PROBLEM TO WORK ON - Report each line from the records where the string "minibinder" turns up.

====================

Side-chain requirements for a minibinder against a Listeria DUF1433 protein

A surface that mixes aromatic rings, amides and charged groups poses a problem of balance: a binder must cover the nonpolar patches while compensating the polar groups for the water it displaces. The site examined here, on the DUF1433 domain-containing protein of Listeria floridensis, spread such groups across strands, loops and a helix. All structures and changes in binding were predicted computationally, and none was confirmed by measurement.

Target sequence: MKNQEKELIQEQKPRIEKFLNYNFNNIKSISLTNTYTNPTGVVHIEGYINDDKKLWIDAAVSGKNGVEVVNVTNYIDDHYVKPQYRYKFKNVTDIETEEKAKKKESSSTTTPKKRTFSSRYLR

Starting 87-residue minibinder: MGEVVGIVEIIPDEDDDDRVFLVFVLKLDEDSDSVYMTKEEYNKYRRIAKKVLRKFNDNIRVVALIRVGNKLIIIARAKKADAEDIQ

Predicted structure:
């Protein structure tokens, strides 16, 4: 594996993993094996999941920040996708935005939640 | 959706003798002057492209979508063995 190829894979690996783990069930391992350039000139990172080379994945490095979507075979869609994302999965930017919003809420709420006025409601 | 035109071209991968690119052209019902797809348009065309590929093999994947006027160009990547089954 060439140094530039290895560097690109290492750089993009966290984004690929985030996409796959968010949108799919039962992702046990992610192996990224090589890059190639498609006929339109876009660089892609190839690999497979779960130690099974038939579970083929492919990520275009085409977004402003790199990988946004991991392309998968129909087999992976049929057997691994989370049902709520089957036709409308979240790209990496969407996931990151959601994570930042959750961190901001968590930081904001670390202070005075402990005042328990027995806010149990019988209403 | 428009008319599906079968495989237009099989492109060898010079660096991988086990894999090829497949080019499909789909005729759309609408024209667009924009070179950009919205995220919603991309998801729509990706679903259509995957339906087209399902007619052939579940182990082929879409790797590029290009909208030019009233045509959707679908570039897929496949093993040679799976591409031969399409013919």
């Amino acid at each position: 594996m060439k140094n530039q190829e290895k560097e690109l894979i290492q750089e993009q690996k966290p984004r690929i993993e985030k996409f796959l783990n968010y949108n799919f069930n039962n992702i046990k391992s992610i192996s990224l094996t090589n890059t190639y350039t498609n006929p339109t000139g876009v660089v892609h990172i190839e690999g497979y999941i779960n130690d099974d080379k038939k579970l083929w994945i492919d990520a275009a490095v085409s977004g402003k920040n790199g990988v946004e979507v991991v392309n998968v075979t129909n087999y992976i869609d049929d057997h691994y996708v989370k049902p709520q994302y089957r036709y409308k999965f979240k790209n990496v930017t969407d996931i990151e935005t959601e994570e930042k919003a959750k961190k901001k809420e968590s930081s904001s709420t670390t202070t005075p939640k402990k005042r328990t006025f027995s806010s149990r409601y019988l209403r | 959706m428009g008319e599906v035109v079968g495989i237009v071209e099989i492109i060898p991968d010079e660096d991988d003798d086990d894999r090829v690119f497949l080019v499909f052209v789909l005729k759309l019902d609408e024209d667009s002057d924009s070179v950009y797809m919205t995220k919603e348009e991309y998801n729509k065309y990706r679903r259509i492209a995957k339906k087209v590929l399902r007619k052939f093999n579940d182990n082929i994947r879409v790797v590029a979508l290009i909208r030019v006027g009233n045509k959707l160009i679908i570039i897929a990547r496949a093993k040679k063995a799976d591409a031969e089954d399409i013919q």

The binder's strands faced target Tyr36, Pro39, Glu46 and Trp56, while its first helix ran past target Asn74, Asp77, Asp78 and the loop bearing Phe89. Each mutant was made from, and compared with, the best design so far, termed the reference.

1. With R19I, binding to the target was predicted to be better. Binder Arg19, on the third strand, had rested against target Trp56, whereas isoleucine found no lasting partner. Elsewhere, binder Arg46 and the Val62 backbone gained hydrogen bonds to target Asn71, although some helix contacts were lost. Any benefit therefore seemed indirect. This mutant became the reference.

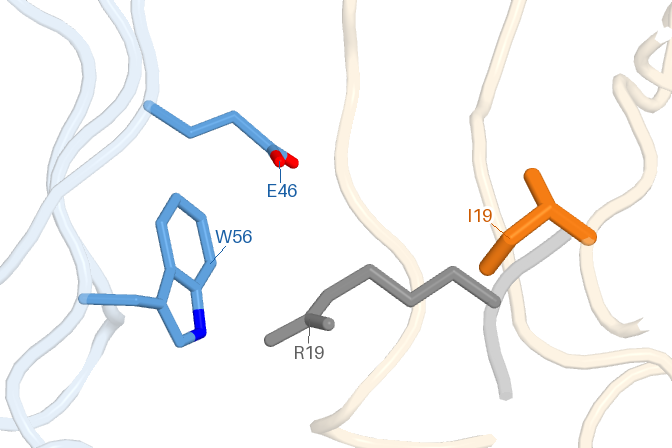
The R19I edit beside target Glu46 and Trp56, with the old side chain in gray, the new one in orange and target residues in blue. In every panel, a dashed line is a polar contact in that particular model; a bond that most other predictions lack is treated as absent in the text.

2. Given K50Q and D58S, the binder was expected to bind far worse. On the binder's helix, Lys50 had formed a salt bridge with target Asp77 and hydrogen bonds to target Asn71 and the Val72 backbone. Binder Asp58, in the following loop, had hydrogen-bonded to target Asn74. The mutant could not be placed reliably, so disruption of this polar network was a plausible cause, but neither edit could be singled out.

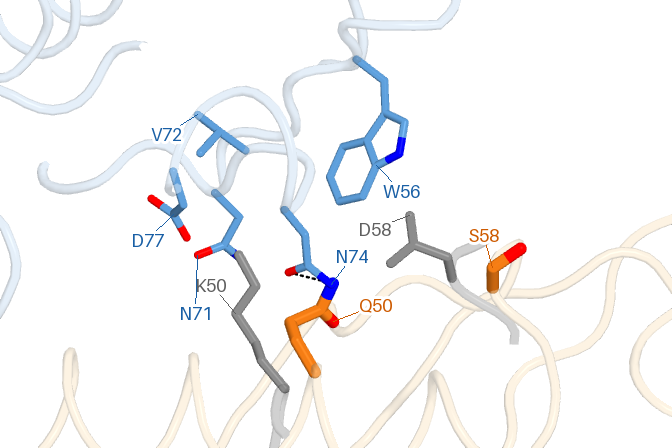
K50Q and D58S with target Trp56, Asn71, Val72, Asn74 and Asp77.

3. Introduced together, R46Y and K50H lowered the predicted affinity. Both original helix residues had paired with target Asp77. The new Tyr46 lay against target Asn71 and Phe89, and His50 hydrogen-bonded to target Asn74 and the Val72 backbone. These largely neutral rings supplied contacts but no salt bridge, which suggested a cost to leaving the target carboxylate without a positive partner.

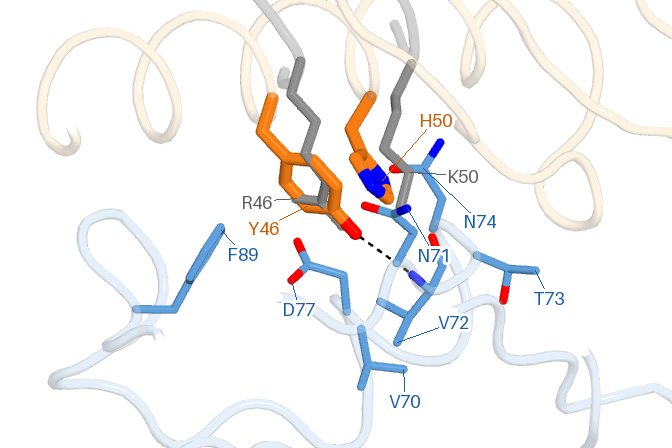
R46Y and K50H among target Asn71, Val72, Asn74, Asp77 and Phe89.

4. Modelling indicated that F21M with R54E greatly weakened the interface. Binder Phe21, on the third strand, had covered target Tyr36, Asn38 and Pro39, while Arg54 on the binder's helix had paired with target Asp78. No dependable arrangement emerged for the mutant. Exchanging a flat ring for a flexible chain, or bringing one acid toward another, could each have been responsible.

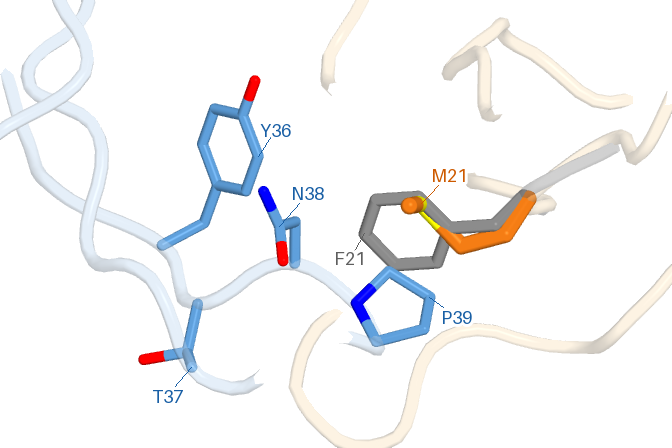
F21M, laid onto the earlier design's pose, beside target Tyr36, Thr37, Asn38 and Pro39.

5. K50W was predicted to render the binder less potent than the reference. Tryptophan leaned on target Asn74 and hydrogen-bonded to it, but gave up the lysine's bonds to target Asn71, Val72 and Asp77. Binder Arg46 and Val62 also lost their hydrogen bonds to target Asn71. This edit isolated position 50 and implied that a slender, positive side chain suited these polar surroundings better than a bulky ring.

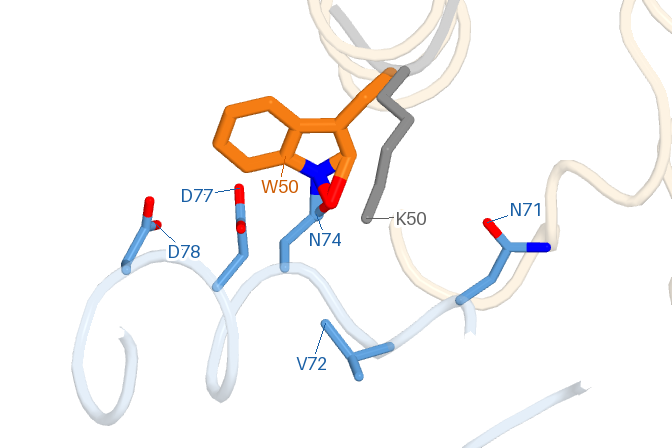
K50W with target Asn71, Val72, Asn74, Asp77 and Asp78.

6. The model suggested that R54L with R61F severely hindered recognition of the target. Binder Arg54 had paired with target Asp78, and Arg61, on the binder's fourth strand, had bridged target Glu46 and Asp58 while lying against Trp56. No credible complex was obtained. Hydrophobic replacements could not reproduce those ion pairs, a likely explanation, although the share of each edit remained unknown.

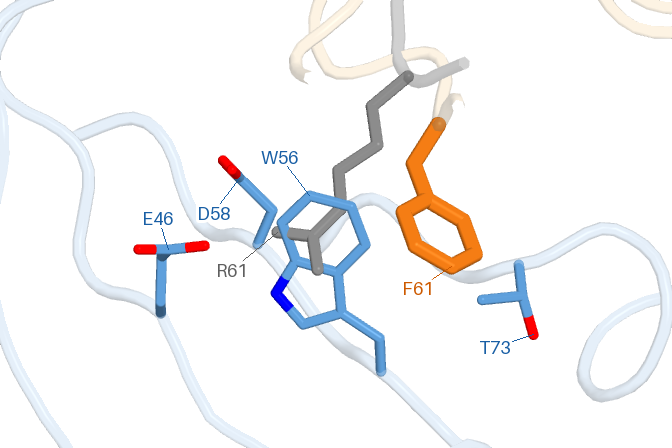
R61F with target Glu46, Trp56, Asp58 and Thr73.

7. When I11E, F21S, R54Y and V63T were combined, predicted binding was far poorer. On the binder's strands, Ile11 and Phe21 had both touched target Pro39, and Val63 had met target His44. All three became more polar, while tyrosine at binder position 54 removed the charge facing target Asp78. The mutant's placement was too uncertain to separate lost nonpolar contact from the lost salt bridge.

====================

RESULT OF THIS EXERCISE -
Side-chain requirements for a minibinder against a Listeria DUF1433 protein
Starting 87-residue minibinder: MGEVVGIVEIIPDEDDDDRVFLVFVLKLDEDSDSVYMTKEEYNKYRRIAKKVLRKFNDNIRVVALIRVGNKLIIIARAKKADAEDIQ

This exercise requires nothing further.